Вообще экипировка на Севере имеет колоссальное значение: она зависит не только от времени года (читай – погоды) но и от рода занятий одеваемого. По подсказкам бывалых и по собственному разумению мне удалось угадать нужную пропорцию подвижности и утепления, особенно в обуви. Можно было выбирать: валенки, сапоги кирзовые, сапоги резиновые. Я выбрал резиновые сапоги, но не фасонные – литые, тяжелые и узкие, а легкие клееные «сорок последнего» размера. Большой размер позволял надеть на ногу обычный носок, затем – кожаный мехом внутрь и намотать толстую портянку из мягкого сукна. Ногам всегда было тепло, уютно и сухо, – и в снегу, и в смеси воды и снега. Увлажнялась конденсатом от сапог только внешняя портянка, развернуть и просушить которую очень легко. В обычный брючный комплект органично вписались в качестве вторых кальсон студенческие шаровары, изготовленные киевскими умельцами, – раньше я писал об этом знаменательном событии. Свитер из чьей-то, якобы – верблюжьей, шерсти под курткой спецпошива закрывал также шею, что позволяло отказаться от мелкобуржуазных шарфиков. Шаровары, вместе со свитером и меховыми носками, позже вполне заменяли пижаму при краткосрочном отдыхе в палатках. Вместо красивой шапки Робинзона пришлось надеть форменную, но она тоже была теплой, непромокаемой, а местами – где-то даже красивой.
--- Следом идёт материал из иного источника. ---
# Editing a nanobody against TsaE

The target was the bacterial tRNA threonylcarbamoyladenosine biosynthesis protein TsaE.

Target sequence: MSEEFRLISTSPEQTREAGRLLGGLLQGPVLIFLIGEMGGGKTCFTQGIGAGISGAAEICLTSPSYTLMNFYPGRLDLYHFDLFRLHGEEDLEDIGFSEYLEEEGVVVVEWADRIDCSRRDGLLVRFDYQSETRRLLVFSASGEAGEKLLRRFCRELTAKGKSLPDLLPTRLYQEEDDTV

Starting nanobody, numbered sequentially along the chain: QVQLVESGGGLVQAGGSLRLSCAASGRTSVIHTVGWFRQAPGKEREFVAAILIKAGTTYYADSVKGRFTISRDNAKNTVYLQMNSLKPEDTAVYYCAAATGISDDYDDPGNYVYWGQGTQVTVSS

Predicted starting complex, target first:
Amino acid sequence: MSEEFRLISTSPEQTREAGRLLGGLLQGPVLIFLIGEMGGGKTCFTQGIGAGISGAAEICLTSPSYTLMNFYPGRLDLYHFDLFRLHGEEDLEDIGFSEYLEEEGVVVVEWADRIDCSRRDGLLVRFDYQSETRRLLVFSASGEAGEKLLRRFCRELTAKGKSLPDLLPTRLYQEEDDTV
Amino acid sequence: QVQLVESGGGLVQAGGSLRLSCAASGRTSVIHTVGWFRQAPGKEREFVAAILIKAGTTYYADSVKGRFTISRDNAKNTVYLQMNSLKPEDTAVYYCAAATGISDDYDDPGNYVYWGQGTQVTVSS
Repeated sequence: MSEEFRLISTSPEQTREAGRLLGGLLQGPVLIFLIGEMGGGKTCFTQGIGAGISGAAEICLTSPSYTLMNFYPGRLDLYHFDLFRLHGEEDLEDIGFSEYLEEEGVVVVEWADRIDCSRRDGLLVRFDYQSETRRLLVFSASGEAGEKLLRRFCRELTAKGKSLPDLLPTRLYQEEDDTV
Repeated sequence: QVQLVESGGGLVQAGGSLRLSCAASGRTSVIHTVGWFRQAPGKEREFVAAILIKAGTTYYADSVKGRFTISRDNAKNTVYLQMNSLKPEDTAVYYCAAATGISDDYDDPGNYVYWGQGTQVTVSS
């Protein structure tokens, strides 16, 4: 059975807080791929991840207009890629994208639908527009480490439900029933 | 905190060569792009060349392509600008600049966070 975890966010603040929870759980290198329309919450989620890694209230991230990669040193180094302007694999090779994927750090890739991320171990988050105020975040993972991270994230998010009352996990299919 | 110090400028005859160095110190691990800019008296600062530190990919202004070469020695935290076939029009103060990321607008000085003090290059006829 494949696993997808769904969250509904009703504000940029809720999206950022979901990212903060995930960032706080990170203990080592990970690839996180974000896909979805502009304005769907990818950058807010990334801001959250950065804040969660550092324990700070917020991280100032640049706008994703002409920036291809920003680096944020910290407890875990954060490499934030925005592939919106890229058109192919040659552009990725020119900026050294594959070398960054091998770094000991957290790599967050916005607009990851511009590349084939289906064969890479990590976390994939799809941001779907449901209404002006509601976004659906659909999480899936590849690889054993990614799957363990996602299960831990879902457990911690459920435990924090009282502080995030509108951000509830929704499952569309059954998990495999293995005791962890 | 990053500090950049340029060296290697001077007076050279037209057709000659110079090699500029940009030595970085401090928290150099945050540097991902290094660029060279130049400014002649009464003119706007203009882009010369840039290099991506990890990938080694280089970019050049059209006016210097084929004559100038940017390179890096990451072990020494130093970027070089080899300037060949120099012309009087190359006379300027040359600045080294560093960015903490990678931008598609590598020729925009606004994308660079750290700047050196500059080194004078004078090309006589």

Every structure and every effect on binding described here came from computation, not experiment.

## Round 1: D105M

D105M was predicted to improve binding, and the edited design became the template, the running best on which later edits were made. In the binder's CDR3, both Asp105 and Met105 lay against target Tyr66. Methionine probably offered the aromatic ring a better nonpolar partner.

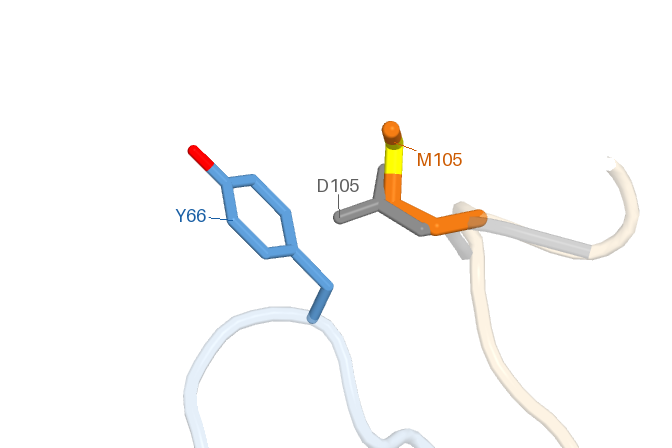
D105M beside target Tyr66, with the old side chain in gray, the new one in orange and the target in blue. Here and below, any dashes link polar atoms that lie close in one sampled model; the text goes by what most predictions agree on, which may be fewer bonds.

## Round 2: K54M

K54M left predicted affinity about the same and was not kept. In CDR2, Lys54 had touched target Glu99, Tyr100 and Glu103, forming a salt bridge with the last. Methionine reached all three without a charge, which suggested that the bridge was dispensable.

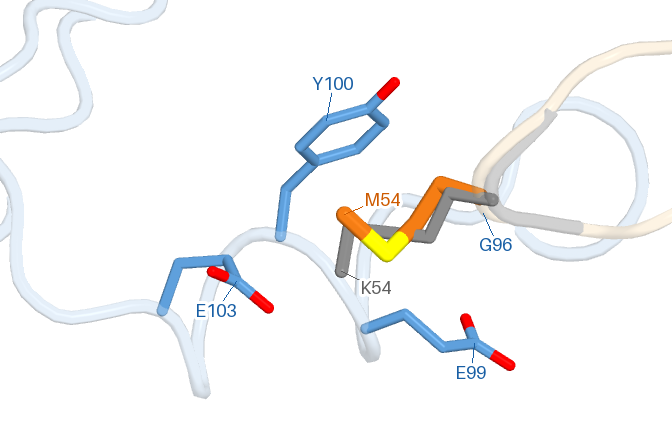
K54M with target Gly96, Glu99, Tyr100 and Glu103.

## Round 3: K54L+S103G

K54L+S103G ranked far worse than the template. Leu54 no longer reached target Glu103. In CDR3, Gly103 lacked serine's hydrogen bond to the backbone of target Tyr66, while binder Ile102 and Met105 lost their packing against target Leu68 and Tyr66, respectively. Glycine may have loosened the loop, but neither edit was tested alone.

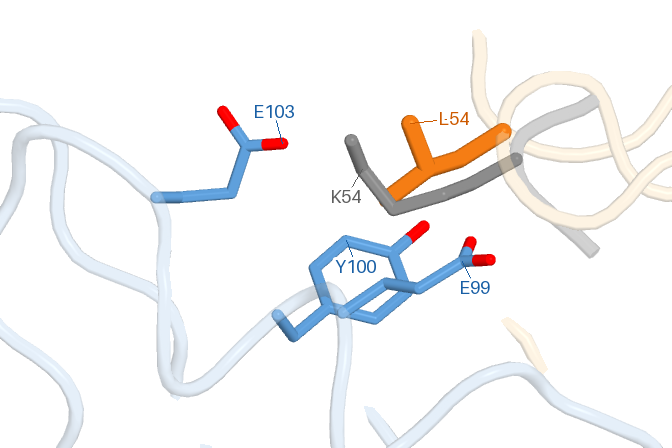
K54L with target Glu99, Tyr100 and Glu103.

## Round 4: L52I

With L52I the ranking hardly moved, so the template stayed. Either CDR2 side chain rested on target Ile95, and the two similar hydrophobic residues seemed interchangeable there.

На палубе в полевых кухнях варится пища для тысячи едоков. Увы, она лишена ресторанного разнообразия: это бесконечные щи из «сильно квашеной» капусты. После первой пробы начинаю понимать, что этот праздник жизни не для меня: сильнейшую изжогу пришлось гасить содой, а затем долго работать в режиме пенного огнетушителя. Как заявила медицина, после «импульсного» читинского питания у меня развился гастрит. Долго не поем – болит, много поем – тоже болит. От национального напитка – водки начинается изжога (коньяк почему-то проходит превосходно!). Один из эскулапов мне посоветовал пить неразбавленный спирт. Позже, в часы редкого досуга, опытные товарищи показали, как это делается. Набираешь полную грудь воздуха, залпом принимаешь планируемую дозу, затем – долгий выдох и закусывание, чем Бог послал. В крайнем случае, при бескормице, – запить водой. Я не являюсь певцом пьянки, но должен поделиться полученным эффектом. Изжоги и боли после общественного распития канистры «шила» (так на Севере называют спирт) вскоре прекратились, и вот уже полвека (постучим по дереву!) я не знаю, что такое гастрит… Спирт я теперь не пью, но рюмкой водки по праздникам и будням – не брезгую (коньяк в эпоху дикого капитализма чаще всего поддельный, хоть цены на него и стали заоблачными).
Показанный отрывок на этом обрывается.